* PROVIDED DATA *
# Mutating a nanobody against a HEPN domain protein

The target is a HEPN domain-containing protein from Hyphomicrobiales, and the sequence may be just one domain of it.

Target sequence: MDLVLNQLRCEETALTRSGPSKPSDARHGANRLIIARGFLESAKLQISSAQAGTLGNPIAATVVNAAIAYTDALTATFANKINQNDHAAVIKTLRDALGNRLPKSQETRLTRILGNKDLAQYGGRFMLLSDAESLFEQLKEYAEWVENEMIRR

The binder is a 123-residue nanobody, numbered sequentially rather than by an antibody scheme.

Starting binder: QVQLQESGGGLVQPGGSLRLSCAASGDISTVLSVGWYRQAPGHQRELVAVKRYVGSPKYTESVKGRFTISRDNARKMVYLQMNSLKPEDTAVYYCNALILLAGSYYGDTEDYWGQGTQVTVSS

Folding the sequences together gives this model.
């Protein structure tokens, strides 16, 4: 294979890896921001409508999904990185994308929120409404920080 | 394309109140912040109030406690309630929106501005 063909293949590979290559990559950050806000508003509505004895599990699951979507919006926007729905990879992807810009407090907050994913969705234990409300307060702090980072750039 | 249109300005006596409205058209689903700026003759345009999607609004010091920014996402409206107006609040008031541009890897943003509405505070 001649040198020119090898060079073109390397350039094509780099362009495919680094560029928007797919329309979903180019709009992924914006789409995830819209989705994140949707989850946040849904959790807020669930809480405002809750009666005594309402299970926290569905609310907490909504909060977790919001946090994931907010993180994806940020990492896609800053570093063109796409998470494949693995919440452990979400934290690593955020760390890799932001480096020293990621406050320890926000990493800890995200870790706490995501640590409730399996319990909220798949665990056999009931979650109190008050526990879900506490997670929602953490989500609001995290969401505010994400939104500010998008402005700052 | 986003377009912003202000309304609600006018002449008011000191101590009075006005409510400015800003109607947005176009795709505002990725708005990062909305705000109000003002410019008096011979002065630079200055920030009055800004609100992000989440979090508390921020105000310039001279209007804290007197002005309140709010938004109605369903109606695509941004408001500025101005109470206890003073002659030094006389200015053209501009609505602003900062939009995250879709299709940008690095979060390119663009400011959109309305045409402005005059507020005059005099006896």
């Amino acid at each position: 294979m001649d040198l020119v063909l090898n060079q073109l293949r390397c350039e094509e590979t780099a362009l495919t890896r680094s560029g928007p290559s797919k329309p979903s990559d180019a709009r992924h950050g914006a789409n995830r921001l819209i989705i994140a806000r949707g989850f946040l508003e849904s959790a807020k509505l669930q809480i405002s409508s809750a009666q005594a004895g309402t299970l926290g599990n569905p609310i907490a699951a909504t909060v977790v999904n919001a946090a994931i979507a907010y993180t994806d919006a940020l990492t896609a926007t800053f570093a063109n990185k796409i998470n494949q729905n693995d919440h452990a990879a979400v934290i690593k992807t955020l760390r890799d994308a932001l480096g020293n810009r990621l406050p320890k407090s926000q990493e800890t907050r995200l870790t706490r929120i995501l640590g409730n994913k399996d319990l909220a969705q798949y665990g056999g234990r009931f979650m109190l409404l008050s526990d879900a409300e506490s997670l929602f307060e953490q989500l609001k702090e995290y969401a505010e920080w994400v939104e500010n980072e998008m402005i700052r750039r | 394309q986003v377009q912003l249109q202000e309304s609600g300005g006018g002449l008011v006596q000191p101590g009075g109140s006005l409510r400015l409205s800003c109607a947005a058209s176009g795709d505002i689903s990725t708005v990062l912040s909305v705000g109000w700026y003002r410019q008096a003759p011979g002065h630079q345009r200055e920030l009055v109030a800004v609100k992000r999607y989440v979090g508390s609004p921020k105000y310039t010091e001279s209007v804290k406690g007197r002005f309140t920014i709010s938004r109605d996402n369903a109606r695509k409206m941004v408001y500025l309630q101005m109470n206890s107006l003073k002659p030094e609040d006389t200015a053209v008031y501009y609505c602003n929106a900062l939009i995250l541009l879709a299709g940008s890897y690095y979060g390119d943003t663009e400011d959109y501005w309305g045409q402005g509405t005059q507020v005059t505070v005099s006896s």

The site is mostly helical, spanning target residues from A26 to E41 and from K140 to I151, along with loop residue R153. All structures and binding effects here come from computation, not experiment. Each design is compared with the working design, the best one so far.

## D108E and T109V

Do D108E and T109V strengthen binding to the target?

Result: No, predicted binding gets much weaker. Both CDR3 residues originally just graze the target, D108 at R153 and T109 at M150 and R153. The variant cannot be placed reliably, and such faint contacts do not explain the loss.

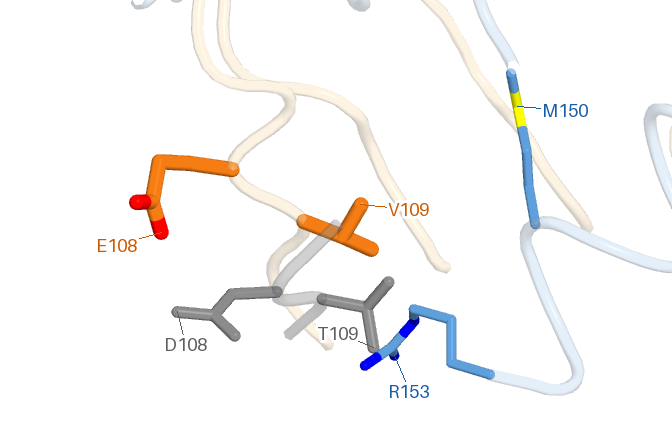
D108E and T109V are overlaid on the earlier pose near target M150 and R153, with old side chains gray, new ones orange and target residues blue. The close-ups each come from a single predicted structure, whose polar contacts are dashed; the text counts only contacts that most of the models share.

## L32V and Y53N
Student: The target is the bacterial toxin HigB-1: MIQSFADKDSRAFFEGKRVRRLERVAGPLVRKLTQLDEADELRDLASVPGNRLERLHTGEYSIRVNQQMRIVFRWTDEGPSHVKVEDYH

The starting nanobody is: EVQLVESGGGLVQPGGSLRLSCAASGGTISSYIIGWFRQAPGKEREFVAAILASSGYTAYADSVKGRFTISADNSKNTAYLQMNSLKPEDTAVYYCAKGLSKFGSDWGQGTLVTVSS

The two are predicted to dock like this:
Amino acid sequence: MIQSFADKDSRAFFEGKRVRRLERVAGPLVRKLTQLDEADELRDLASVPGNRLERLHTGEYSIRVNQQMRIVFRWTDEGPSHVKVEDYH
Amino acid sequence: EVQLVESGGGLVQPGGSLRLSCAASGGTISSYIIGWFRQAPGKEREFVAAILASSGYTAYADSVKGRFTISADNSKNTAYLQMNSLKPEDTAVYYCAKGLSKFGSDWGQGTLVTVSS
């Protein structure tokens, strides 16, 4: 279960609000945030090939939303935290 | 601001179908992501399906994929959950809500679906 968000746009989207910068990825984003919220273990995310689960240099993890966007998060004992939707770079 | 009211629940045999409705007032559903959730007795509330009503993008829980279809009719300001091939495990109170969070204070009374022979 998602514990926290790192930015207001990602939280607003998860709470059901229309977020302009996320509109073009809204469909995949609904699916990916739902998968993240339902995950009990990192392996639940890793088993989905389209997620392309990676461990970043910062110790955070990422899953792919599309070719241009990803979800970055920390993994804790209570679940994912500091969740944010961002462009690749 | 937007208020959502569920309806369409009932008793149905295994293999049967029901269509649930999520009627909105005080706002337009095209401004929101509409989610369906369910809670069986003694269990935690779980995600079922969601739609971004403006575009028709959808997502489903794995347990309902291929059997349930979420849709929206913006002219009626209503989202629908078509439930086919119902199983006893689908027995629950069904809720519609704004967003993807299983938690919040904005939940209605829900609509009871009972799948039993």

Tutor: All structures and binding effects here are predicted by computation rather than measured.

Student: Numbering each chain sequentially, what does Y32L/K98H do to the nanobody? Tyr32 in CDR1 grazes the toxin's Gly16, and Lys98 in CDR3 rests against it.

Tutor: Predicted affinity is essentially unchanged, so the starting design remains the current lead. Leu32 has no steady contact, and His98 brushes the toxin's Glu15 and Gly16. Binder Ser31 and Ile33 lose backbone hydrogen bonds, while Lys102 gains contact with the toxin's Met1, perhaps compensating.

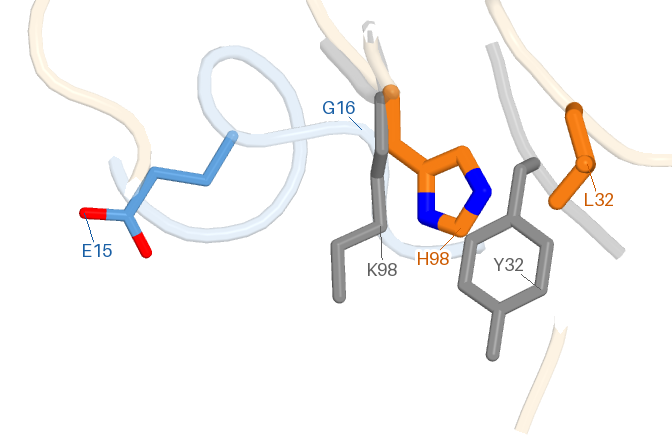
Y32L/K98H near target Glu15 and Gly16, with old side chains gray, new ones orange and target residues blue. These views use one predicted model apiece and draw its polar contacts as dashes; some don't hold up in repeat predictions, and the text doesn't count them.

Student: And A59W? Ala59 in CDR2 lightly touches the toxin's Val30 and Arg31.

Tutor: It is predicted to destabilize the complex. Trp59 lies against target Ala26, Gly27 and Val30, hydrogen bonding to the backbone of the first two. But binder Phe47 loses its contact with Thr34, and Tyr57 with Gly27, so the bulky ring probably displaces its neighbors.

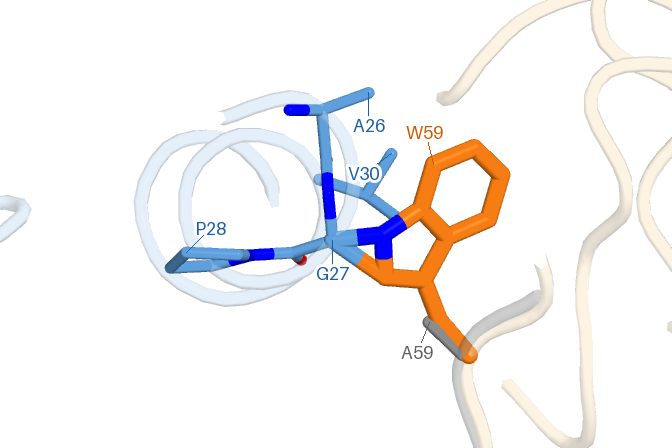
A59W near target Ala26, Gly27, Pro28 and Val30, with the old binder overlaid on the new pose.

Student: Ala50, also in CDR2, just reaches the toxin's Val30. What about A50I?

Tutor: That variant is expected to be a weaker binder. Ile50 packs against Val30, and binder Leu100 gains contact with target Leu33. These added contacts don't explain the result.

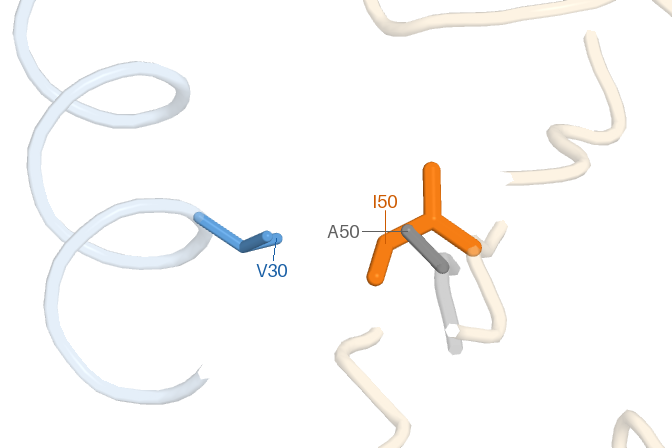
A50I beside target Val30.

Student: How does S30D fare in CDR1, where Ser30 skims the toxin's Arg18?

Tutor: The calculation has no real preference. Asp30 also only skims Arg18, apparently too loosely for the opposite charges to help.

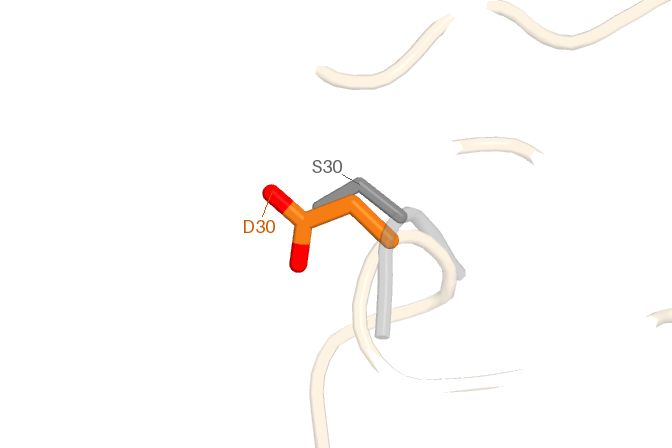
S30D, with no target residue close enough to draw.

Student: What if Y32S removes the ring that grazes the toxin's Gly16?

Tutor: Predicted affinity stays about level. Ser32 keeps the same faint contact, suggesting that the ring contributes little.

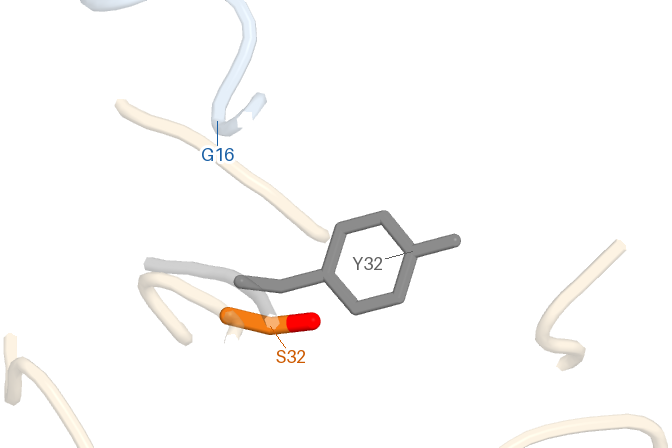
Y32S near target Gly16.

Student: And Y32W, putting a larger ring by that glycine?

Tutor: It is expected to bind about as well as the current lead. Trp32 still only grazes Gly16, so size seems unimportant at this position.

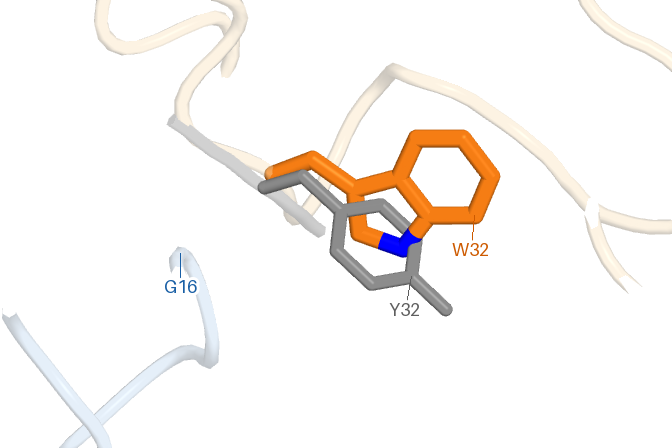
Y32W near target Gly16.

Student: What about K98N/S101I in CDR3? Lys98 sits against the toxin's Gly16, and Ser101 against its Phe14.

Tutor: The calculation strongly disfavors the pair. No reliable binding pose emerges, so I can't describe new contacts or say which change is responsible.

* EXERCISE OBJECTIVE *
Please tally every line of the material above that has the string "than", and write only the total.

* WRITTEN SOLUTION *
2